Required action: The data below is to be output in full, unchanged.
-------
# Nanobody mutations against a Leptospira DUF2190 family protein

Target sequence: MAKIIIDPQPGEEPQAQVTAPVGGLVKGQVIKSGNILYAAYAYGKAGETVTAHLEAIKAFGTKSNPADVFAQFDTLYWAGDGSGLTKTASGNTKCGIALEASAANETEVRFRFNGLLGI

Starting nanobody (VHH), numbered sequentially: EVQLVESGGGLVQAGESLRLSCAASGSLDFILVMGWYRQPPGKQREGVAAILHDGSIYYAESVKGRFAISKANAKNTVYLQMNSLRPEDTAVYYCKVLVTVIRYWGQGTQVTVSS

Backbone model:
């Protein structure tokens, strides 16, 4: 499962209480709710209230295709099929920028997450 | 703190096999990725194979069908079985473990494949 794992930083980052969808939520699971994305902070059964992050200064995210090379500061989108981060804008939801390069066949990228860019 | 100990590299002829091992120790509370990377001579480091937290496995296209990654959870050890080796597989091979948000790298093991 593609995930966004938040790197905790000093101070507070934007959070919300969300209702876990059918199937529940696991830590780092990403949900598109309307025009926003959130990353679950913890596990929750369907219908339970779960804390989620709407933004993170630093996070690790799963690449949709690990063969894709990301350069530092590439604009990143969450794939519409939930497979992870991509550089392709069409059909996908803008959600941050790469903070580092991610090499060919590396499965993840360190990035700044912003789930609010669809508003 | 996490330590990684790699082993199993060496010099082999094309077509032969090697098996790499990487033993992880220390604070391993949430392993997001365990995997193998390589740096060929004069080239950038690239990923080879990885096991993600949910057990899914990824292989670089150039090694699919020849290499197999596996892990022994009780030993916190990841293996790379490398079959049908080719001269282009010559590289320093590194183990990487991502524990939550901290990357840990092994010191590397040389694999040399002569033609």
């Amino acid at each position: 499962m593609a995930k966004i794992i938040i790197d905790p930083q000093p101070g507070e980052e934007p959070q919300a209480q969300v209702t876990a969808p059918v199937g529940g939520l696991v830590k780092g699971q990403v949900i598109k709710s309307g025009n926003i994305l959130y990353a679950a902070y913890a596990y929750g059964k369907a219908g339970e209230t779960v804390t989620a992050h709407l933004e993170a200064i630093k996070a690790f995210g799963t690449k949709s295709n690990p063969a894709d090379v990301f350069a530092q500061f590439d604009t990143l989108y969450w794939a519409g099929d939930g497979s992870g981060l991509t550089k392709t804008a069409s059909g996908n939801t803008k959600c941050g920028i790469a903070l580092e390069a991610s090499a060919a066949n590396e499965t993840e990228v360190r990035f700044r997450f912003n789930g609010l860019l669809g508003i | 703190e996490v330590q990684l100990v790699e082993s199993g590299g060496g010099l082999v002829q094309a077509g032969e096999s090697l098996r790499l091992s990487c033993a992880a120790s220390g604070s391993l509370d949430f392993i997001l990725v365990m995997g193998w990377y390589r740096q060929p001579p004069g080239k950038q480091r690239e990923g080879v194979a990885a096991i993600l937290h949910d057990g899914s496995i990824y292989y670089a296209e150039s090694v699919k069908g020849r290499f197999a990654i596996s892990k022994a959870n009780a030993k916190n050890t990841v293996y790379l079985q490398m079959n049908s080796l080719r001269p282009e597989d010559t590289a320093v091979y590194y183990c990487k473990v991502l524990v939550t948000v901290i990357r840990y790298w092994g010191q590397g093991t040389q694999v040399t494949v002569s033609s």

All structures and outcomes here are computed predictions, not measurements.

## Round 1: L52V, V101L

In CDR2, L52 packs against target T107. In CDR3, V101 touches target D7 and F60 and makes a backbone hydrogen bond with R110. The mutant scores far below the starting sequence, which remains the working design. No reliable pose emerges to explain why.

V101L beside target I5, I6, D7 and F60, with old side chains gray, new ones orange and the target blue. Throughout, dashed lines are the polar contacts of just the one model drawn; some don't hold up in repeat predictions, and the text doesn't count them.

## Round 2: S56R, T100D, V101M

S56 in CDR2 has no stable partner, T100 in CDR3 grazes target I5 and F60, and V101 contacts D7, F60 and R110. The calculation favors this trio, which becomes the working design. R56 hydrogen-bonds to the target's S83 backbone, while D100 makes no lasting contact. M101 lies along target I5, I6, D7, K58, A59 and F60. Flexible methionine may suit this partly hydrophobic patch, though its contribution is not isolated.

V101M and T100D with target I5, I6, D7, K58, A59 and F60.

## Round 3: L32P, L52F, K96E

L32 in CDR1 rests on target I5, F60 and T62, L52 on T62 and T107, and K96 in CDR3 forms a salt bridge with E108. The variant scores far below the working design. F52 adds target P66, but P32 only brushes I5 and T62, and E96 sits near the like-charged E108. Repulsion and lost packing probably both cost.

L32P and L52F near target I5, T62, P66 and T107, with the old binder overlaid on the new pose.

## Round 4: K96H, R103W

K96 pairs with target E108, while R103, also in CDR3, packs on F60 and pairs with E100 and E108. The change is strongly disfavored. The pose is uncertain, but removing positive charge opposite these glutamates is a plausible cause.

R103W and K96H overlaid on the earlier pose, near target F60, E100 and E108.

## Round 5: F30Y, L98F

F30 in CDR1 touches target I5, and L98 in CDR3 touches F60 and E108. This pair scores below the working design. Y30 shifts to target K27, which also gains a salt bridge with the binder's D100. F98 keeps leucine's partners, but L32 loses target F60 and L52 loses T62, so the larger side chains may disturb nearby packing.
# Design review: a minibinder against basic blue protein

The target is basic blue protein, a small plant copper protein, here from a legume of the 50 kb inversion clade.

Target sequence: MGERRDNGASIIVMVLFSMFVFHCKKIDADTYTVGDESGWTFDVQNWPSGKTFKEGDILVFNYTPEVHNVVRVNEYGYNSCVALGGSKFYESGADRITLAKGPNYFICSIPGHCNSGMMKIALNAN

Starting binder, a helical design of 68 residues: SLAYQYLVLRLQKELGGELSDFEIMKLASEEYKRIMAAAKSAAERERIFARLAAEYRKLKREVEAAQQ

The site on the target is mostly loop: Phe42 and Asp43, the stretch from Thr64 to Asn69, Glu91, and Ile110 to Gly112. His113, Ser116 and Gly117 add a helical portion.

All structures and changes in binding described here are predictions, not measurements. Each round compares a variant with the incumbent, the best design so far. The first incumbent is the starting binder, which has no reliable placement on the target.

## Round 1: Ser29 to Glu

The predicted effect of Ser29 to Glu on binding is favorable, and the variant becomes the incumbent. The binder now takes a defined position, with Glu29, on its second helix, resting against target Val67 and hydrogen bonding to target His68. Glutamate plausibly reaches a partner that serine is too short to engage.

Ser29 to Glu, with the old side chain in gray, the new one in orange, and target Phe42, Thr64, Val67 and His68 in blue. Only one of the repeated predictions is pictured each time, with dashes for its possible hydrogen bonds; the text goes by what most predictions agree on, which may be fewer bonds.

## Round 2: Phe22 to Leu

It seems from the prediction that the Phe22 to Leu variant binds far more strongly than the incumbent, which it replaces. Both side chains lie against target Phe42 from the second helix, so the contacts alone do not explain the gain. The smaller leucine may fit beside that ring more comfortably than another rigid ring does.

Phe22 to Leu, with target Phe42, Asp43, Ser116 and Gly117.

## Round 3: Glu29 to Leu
-------
Answer box:
# Nanobody mutations against a Leptospira DUF2190 family protein

Target sequence: MAKIIIDPQPGEEPQAQVTAPVGGLVKGQVIKSGNILYAAYAYGKAGETVTAHLEAIKAFGTKSNPADVFAQFDTLYWAGDGSGLTKTASGNTKCGIALEASAANETEVRFRFNGLLGI

Starting nanobody (VHH), numbered sequentially: EVQLVESGGGLVQAGESLRLSCAASGSLDFILVMGWYRQPPGKQREGVAAILHDGSIYYAESVKGRFAISKANAKNTVYLQMNSLRPEDTAVYYCKVLVTVIRYWGQGTQVTVSS

Backbone model:
């Protein structure tokens, strides 16, 4: 499962209480709710209230295709099929920028997450 | 703190096999990725194979069908079985473990494949 794992930083980052969808939520699971994305902070059964992050200064995210090379500061989108981060804008939801390069066949990228860019 | 100990590299002829091992120790509370990377001579480091937290496995296209990654959870050890080796597989091979948000790298093991 593609995930966004938040790197905790000093101070507070934007959070919300969300209702876990059918199937529940696991830590780092990403949900598109309307025009926003959130990353679950913890596990929750369907219908339970779960804390989620709407933004993170630093996070690790799963690449949709690990063969894709990301350069530092590439604009990143969450794939519409939930497979992870991509550089392709069409059909996908803008959600941050790469903070580092991610090499060919590396499965993840360190990035700044912003789930609010669809508003 | 996490330590990684790699082993199993060496010099082999094309077509032969090697098996790499990487033993992880220390604070391993949430392993997001365990995997193998390589740096060929004069080239950038690239990923080879990885096991993600949910057990899914990824292989670089150039090694699919020849290499197999596996892990022994009780030993916190990841293996790379490398079959049908080719001269282009010559590289320093590194183990990487991502524990939550901290990357840990092994010191590397040389694999040399002569033609």
């Amino acid at each position: 499962m593609a995930k966004i794992i938040i790197d905790p930083q000093p101070g507070e980052e934007p959070q919300a209480q969300v209702t876990a969808p059918v199937g529940g939520l696991v830590k780092g699971q990403v949900i598109k709710s309307g025009n926003i994305l959130y990353a679950a902070y913890a596990y929750g059964k369907a219908g339970e209230t779960v804390t989620a992050h709407l933004e993170a200064i630093k996070a690790f995210g799963t690449k949709s295709n690990p063969a894709d090379v990301f350069a530092q500061f590439d604009t990143l989108y969450w794939a519409g099929d939930g497979s992870g981060l991509t550089k392709t804008a069409s059909g996908n939801t803008k959600c941050g920028i790469a903070l580092e390069a991610s090499a060919a066949n590396e499965t993840e990228v360190r990035f700044r997450f912003n789930g609010l860019l669809g508003i | 703190e996490v330590q990684l100990v790699e082993s199993g590299g060496g010099l082999v002829q094309a077509g032969e096999s090697l098996r790499l091992s990487c033993a992880a120790s220390g604070s391993l509370d949430f392993i997001l990725v365990m995997g193998w990377y390589r740096q060929p001579p004069g080239k950038q480091r690239e990923g080879v194979a990885a096991i993600l937290h949910d057990g899914s496995i990824y292989y670089a296209e150039s090694v699919k069908g020849r290499f197999a990654i596996s892990k022994a959870n009780a030993k916190n050890t990841v293996y790379l079985q490398m079959n049908s080796l080719r001269p282009e597989d010559t590289a320093v091979y590194y183990c990487k473990v991502l524990v939550t948000v901290i990357r840990y790298w092994g010191q590397g093991t040389q694999v040399t494949v002569s033609s």

All structures and outcomes here are computed predictions, not measurements.

## Round 1: L52V, V101L

In CDR2, L52 packs against target T107. In CDR3, V101 touches target D7 and F60 and makes a backbone hydrogen bond with R110. The mutant scores far below the starting sequence, which remains the working design. No reliable pose emerges to explain why.

V101L beside target I5, I6, D7 and F60, with old side chains gray, new ones orange and the target blue. Throughout, dashed lines are the polar contacts of just the one model drawn; some don't hold up in repeat predictions, and the text doesn't count them.

## Round 2: S56R, T100D, V101M

S56 in CDR2 has no stable partner, T100 in CDR3 grazes target I5 and F60, and V101 contacts D7, F60 and R110. The calculation favors this trio, which becomes the working design. R56 hydrogen-bonds to the target's S83 backbone, while D100 makes no lasting contact. M101 lies along target I5, I6, D7, K58, A59 and F60. Flexible methionine may suit this partly hydrophobic patch, though its contribution is not isolated.

V101M and T100D with target I5, I6, D7, K58, A59 and F60.

## Round 3: L32P, L52F, K96E

L32 in CDR1 rests on target I5, F60 and T62, L52 on T62 and T107, and K96 in CDR3 forms a salt bridge with E108. The variant scores far below the working design. F52 adds target P66, but P32 only brushes I5 and T62, and E96 sits near the like-charged E108. Repulsion and lost packing probably both cost.

L32P and L52F near target I5, T62, P66 and T107, with the old binder overlaid on the new pose.

## Round 4: K96H, R103W

K96 pairs with target E108, while R103, also in CDR3, packs on F60 and pairs with E100 and E108. The change is strongly disfavored. The pose is uncertain, but removing positive charge opposite these glutamates is a plausible cause.

R103W and K96H overlaid on the earlier pose, near target F60, E100 and E108.

## Round 5: F30Y, L98F

F30 in CDR1 touches target I5, and L98 in CDR3 touches F60 and E108. This pair scores below the working design. Y30 shifts to target K27, which also gains a salt bridge with the binder's D100. F98 keeps leucine's partners, but L32 loses target F60 and L52 loses T62, so the larger side chains may disturb nearby packing.
# Design review: a minibinder against basic blue protein

The target is basic blue protein, a small plant copper protein, here from a legume of the 50 kb inversion clade.

Target sequence: MGERRDNGASIIVMVLFSMFVFHCKKIDADTYTVGDESGWTFDVQNWPSGKTFKEGDILVFNYTPEVHNVVRVNEYGYNSCVALGGSKFYESGADRITLAKGPNYFICSIPGHCNSGMMKIALNAN

Starting binder, a helical design of 68 residues: SLAYQYLVLRLQKELGGELSDFEIMKLASEEYKRIMAAAKSAAERERIFARLAAEYRKLKREVEAAQQ

The site on the target is mostly loop: Phe42 and Asp43, the stretch from Thr64 to Asn69, Glu91, and Ile110 to Gly112. His113, Ser116 and Gly117 add a helical portion.

All structures and changes in binding described here are predictions, not measurements. Each round compares a variant with the incumbent, the best design so far. The first incumbent is the starting binder, which has no reliable placement on the target.

## Round 1: Ser29 to Glu

The predicted effect of Ser29 to Glu on binding is favorable, and the variant becomes the incumbent. The binder now takes a defined position, with Glu29, on its second helix, resting against target Val67 and hydrogen bonding to target His68. Glutamate plausibly reaches a partner that serine is too short to engage.

Ser29 to Glu, with the old side chain in gray, the new one in orange, and target Phe42, Thr64, Val67 and His68 in blue. Only one of the repeated predictions is pictured each time, with dashes for its possible hydrogen bonds; the text goes by what most predictions agree on, which may be fewer bonds.

## Round 2: Phe22 to Leu

It seems from the prediction that the Phe22 to Leu variant binds far more strongly than the incumbent, which it replaces. Both side chains lie against target Phe42 from the second helix, so the contacts alone do not explain the gain. The smaller leucine may fit beside that ring more comfortably than another rigid ring does.

Phe22 to Leu, with target Phe42, Asp43, Ser116 and Gly117.

## Round 3: Glu29 to Leu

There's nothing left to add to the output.